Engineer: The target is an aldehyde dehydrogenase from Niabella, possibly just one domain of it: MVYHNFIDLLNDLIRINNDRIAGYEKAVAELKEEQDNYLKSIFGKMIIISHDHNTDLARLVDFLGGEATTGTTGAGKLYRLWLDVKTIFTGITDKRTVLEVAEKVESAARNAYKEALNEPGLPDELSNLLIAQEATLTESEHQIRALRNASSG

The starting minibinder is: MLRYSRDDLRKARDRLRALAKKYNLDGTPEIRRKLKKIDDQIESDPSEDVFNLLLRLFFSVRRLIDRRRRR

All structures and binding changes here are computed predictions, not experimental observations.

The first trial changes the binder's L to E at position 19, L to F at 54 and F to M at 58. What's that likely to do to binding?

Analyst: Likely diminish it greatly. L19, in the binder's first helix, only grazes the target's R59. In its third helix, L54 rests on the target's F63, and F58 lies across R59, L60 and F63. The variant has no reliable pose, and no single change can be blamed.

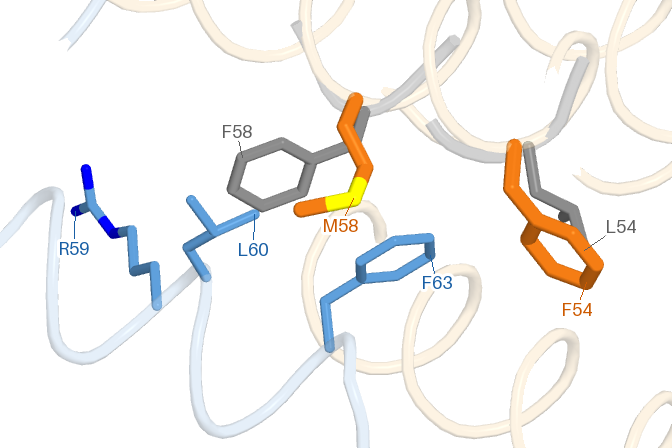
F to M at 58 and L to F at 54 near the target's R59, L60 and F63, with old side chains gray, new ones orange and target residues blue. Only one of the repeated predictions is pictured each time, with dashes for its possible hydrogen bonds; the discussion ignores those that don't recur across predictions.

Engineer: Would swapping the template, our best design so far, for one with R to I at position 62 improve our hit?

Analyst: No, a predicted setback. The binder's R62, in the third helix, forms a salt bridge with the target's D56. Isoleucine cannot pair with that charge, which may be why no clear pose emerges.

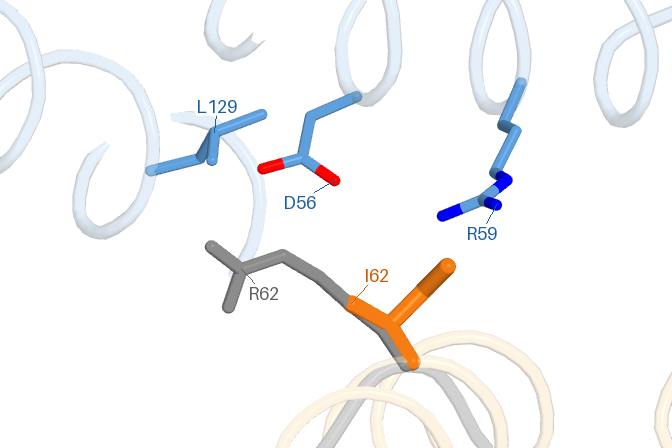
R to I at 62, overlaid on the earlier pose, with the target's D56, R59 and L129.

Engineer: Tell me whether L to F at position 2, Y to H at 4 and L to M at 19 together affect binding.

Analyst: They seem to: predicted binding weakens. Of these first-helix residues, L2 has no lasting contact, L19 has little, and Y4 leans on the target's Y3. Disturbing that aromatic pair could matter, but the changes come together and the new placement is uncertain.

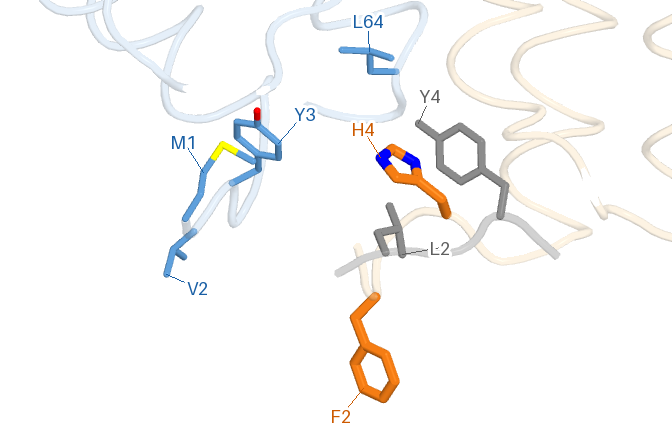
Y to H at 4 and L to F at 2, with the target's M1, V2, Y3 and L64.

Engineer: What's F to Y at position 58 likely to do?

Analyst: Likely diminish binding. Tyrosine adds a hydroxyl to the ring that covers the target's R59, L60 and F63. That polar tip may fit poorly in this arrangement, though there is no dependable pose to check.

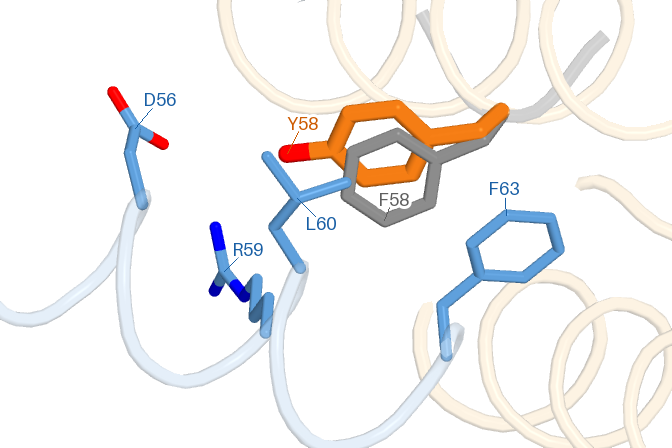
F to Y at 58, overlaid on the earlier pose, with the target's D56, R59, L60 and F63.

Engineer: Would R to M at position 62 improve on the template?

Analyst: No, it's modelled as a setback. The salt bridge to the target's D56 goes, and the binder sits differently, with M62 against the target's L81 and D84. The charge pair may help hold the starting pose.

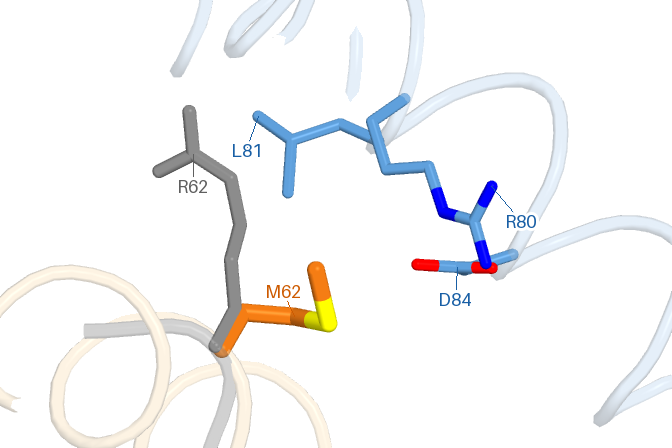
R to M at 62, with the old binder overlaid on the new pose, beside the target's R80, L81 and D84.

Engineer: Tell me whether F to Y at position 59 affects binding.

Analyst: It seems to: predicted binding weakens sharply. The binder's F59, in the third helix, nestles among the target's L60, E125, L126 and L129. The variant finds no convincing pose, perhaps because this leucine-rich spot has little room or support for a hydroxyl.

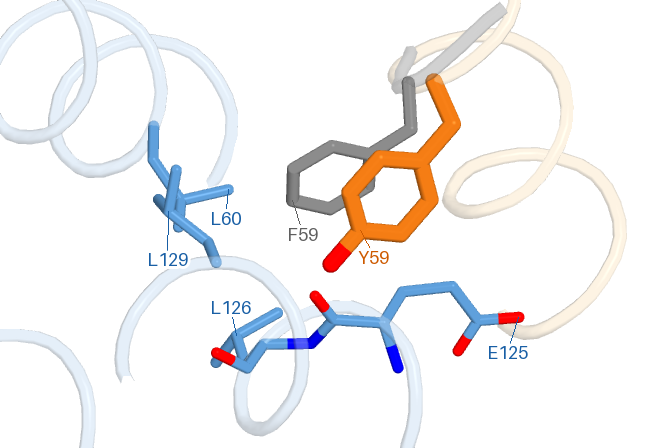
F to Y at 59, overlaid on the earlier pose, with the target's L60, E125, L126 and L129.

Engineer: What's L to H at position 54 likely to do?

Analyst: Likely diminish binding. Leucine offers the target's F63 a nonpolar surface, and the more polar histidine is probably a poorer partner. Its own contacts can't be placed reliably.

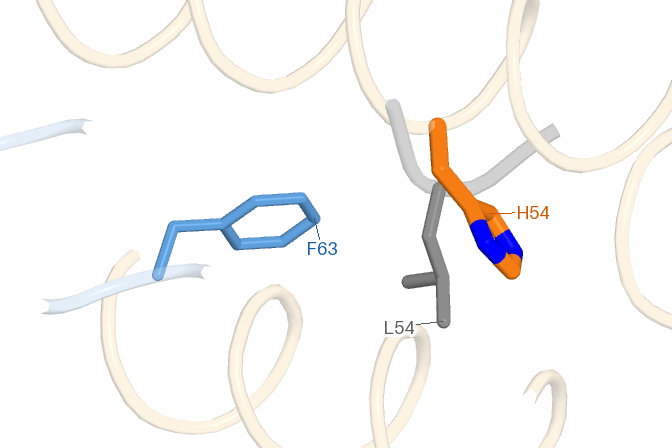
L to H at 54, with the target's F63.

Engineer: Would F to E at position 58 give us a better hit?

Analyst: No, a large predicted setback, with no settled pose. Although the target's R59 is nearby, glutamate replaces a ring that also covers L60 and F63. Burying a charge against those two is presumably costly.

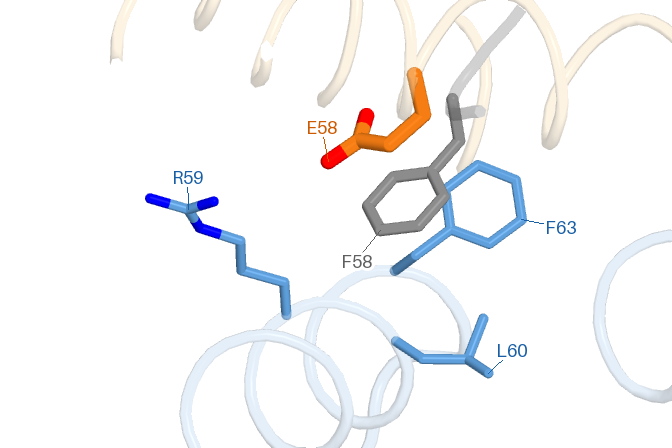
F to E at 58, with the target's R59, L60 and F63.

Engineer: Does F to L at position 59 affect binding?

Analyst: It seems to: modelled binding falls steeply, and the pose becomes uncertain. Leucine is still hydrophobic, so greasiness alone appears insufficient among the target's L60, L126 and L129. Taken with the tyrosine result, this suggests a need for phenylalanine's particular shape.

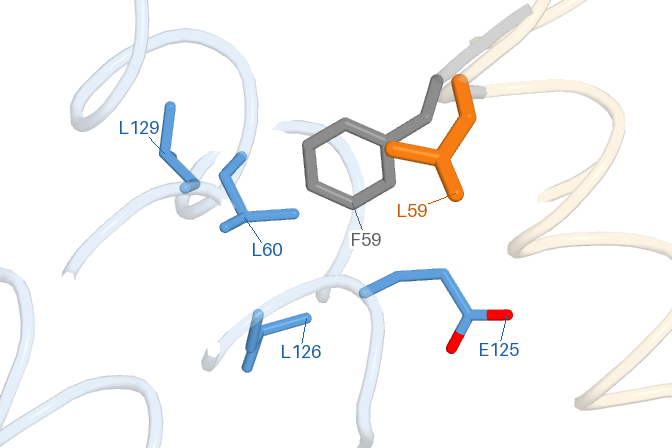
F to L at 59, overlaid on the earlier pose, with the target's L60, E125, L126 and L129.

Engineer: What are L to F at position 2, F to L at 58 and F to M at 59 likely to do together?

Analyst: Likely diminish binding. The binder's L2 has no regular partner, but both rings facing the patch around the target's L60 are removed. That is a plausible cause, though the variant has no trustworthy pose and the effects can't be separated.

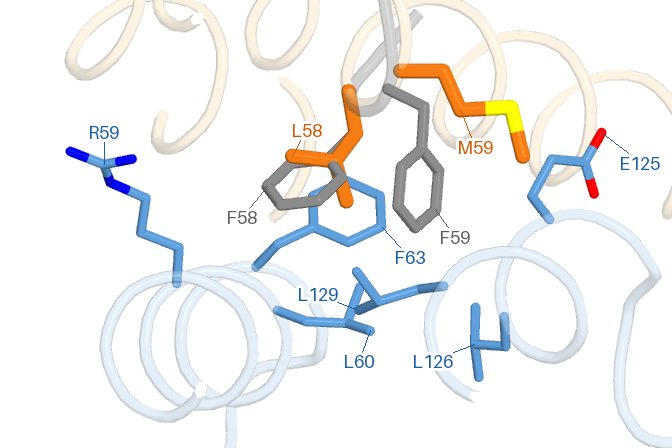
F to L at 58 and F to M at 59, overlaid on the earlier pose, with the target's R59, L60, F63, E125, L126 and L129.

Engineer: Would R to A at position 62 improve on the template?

========================================

= TASK INSTRUCTIONS =
Transcribe all lines above exactly, skipping pictures.

= TASK RESPONSE =
Engineer: The target is an aldehyde dehydrogenase from Niabella, possibly just one domain of it: MVYHNFIDLLNDLIRINNDRIAGYEKAVAELKEEQDNYLKSIFGKMIIISHDHNTDLARLVDFLGGEATTGTTGAGKLYRLWLDVKTIFTGITDKRTVLEVAEKVESAARNAYKEALNEPGLPDELSNLLIAQEATLTESEHQIRALRNASSG

The starting minibinder is: MLRYSRDDLRKARDRLRALAKKYNLDGTPEIRRKLKKIDDQIESDPSEDVFNLLLRLFFSVRRLIDRRRRR

All structures and binding changes here are computed predictions, not experimental observations.

The first trial changes the binder's L to E at position 19, L to F at 54 and F to M at 58. What's that likely to do to binding?

Analyst: Likely diminish it greatly. L19, in the binder's first helix, only grazes the target's R59. In its third helix, L54 rests on the target's F63, and F58 lies across R59, L60 and F63. The variant has no reliable pose, and no single change can be blamed.

F to M at 58 and L to F at 54 near the target's R59, L60 and F63, with old side chains gray, new ones orange and target residues blue. Only one of the repeated predictions is pictured each time, with dashes for its possible hydrogen bonds; the discussion ignores those that don't recur across predictions.

Engineer: Would swapping the template, our best design so far, for one with R to I at position 62 improve our hit?

Analyst: No, a predicted setback. The binder's R62, in the third helix, forms a salt bridge with the target's D56. Isoleucine cannot pair with that charge, which may be why no clear pose emerges.

R to I at 62, overlaid on the earlier pose, with the target's D56, R59 and L129.

Engineer: Tell me whether L to F at position 2, Y to H at 4 and L to M at 19 together affect binding.

Analyst: They seem to: predicted binding weakens. Of these first-helix residues, L2 has no lasting contact, L19 has little, and Y4 leans on the target's Y3. Disturbing that aromatic pair could matter, but the changes come together and the new placement is uncertain.

Y to H at 4 and L to F at 2, with the target's M1, V2, Y3 and L64.

Engineer: What's F to Y at position 58 likely to do?

Analyst: Likely diminish binding. Tyrosine adds a hydroxyl to the ring that covers the target's R59, L60 and F63. That polar tip may fit poorly in this arrangement, though there is no dependable pose to check.

F to Y at 58, overlaid on the earlier pose, with the target's D56, R59, L60 and F63.

Engineer: Would R to M at position 62 improve on the template?

Analyst: No, it's modelled as a setback. The salt bridge to the target's D56 goes, and the binder sits differently, with M62 against the target's L81 and D84. The charge pair may help hold the starting pose.

R to M at 62, with the old binder overlaid on the new pose, beside the target's R80, L81 and D84.

Engineer: Tell me whether F to Y at position 59 affects binding.

Analyst: It seems to: predicted binding weakens sharply. The binder's F59, in the third helix, nestles among the target's L60, E125, L126 and L129. The variant finds no convincing pose, perhaps because this leucine-rich spot has little room or support for a hydroxyl.

F to Y at 59, overlaid on the earlier pose, with the target's L60, E125, L126 and L129.

Engineer: What's L to H at position 54 likely to do?

Analyst: Likely diminish binding. Leucine offers the target's F63 a nonpolar surface, and the more polar histidine is probably a poorer partner. Its own contacts can't be placed reliably.

L to H at 54, with the target's F63.

Engineer: Would F to E at position 58 give us a better hit?

Analyst: No, a large predicted setback, with no settled pose. Although the target's R59 is nearby, glutamate replaces a ring that also covers L60 and F63. Burying a charge against those two is presumably costly.

F to E at 58, with the target's R59, L60 and F63.

Engineer: Does F to L at position 59 affect binding?

Analyst: It seems to: modelled binding falls steeply, and the pose becomes uncertain. Leucine is still hydrophobic, so greasiness alone appears insufficient among the target's L60, L126 and L129. Taken with the tyrosine result, this suggests a need for phenylalanine's particular shape.

F to L at 59, overlaid on the earlier pose, with the target's L60, E125, L126 and L129.

Engineer: What are L to F at position 2, F to L at 58 and F to M at 59 likely to do together?

Analyst: Likely diminish binding. The binder's L2 has no regular partner, but both rings facing the patch around the target's L60 are removed. That is a plausible cause, though the variant has no trustworthy pose and the effects can't be separated.

F to L at 58 and F to M at 59, overlaid on the earlier pose, with the target's R59, L60, F63, E125, L126 and L129.

Engineer: Would R to A at position 62 improve on the template?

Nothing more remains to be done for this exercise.